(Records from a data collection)
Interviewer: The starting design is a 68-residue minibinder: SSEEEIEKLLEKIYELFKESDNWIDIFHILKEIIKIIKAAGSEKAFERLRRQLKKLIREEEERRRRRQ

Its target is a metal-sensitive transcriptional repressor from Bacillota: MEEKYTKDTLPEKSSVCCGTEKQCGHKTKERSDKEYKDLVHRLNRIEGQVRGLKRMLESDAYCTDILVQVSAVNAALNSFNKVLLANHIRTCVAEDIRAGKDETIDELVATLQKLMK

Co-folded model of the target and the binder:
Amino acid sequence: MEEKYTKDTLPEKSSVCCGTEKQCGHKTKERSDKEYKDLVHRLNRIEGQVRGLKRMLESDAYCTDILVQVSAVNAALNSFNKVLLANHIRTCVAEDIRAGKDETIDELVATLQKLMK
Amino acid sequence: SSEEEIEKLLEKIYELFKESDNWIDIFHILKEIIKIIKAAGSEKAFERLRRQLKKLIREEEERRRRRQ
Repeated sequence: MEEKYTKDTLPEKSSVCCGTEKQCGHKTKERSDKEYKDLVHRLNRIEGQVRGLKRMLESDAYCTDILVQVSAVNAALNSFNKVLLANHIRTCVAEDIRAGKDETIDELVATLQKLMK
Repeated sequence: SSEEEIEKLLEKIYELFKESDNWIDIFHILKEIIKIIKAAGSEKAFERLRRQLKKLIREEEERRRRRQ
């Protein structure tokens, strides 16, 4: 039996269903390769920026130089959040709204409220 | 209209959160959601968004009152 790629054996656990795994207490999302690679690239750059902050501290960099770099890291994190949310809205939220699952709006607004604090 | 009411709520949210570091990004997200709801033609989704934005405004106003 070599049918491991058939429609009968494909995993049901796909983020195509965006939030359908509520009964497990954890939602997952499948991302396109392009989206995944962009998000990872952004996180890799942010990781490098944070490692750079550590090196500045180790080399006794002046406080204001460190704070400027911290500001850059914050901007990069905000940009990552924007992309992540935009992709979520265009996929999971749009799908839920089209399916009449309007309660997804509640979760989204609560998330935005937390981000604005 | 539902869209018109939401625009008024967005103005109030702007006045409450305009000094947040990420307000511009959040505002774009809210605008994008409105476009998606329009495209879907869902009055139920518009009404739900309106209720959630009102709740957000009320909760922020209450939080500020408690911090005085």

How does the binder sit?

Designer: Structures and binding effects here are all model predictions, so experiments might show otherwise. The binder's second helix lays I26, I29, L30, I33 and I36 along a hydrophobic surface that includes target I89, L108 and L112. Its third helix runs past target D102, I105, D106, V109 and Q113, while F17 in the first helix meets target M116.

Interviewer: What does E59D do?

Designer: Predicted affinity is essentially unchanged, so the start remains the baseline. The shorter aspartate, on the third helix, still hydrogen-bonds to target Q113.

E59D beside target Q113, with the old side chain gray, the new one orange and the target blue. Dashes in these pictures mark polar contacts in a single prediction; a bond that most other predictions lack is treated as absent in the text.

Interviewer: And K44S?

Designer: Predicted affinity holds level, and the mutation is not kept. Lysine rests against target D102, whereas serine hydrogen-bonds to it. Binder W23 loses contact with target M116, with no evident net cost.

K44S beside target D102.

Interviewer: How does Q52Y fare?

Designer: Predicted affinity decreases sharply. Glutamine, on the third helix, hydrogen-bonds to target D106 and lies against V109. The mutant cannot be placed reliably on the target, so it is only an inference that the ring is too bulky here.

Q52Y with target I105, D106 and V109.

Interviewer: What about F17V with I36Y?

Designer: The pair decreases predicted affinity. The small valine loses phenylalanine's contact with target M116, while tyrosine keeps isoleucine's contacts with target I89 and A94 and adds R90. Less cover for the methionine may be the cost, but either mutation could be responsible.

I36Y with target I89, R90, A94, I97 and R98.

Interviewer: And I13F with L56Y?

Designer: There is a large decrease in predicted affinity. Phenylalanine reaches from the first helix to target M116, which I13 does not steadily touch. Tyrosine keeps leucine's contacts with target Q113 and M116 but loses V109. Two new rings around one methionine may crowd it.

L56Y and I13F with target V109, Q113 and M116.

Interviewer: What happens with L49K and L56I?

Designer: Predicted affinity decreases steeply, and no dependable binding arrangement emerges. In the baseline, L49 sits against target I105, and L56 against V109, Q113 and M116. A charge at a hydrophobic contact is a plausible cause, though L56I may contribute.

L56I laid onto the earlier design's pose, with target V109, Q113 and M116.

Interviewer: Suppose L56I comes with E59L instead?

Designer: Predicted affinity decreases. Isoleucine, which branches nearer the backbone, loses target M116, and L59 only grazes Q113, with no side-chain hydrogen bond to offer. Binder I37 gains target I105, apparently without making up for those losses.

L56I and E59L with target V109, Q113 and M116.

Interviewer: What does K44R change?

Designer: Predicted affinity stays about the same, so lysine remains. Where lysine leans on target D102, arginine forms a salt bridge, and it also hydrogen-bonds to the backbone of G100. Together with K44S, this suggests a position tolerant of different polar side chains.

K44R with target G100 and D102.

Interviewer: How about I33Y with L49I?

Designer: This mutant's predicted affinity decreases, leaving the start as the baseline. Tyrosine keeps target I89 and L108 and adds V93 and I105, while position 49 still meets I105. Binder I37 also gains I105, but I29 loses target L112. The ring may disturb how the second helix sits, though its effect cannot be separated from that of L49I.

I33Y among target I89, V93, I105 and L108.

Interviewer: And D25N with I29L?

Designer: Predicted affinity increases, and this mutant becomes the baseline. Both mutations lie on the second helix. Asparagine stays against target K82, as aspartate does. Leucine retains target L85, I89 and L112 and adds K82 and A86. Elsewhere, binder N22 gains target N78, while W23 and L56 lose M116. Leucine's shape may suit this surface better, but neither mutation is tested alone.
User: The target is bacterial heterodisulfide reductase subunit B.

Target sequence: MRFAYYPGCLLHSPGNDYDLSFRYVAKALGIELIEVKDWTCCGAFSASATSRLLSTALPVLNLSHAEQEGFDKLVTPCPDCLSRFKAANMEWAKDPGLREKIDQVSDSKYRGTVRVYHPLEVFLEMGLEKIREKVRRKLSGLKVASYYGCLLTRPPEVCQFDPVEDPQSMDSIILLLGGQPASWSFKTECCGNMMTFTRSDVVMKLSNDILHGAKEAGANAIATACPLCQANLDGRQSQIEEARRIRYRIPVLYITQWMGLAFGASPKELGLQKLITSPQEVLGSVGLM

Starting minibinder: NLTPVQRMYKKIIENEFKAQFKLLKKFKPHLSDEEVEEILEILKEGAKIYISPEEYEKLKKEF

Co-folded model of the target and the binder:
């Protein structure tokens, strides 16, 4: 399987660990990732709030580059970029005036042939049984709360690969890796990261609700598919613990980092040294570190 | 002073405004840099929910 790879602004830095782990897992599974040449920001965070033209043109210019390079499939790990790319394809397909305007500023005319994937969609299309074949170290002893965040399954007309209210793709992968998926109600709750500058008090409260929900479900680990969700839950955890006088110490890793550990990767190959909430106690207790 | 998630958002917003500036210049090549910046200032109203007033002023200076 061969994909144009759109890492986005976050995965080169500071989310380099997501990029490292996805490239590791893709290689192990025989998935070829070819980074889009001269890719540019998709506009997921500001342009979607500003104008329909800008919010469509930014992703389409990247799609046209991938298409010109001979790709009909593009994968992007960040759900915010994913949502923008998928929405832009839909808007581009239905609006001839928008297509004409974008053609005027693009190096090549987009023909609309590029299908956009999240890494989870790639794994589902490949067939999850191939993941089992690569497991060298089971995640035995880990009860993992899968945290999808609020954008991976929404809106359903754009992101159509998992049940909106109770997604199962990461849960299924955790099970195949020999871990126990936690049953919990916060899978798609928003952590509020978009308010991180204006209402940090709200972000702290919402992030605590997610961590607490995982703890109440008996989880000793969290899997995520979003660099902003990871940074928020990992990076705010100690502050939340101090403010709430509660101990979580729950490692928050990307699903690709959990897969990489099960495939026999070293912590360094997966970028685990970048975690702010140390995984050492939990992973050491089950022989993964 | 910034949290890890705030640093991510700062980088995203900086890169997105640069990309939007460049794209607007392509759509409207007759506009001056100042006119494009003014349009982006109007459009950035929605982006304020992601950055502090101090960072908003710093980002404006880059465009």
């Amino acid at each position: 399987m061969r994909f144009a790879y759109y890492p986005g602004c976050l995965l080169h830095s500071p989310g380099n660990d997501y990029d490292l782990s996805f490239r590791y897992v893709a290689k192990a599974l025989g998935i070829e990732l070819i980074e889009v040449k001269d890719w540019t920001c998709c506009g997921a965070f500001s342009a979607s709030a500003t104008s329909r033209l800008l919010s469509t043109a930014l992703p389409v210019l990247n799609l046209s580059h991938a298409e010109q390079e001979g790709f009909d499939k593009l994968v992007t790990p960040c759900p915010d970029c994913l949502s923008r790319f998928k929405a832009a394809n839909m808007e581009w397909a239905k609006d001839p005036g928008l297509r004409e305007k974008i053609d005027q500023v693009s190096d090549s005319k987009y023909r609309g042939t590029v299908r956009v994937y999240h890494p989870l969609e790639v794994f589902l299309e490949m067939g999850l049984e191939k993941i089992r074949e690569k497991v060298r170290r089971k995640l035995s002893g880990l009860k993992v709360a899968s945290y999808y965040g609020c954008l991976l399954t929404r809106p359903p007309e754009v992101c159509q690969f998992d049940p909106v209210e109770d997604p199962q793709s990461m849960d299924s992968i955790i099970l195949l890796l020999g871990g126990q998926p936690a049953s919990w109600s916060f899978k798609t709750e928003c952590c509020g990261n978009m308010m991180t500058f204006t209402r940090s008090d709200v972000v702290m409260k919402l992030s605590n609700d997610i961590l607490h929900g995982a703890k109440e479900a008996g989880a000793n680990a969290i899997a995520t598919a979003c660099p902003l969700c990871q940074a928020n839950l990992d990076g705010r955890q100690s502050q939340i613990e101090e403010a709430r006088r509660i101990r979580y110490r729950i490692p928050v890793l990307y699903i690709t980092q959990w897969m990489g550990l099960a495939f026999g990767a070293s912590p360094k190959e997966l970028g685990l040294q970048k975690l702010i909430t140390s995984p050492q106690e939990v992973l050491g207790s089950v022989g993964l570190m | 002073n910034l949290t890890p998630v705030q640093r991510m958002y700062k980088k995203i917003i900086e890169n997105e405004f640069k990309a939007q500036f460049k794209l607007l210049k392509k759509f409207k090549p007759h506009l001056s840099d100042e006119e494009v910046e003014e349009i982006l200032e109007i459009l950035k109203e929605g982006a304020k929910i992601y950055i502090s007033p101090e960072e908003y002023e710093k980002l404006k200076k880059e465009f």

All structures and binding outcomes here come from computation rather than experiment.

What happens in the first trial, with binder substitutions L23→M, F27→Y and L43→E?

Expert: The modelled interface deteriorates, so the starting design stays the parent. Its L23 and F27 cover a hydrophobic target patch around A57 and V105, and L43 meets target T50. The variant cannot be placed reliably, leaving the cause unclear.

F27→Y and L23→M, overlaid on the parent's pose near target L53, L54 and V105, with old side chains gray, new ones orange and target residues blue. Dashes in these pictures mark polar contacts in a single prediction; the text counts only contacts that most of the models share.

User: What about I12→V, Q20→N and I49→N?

Work task:
Go through the entries and return each line where the word "these" occurs.

Result for this exercise:
E59D beside target Q113, with the old side chain gray, the new one orange and the target blue. Dashes in these pictures mark polar contacts in a single prediction; a bond that most other predictions lack is treated as absent in the text.
F27→Y and L23→M, overlaid on the parent's pose near target L53, L54 and V105, with old side chains gray, new ones orange and target residues blue. Dashes in these pictures mark polar contacts in a single prediction; the text counts only contacts that most of the models share.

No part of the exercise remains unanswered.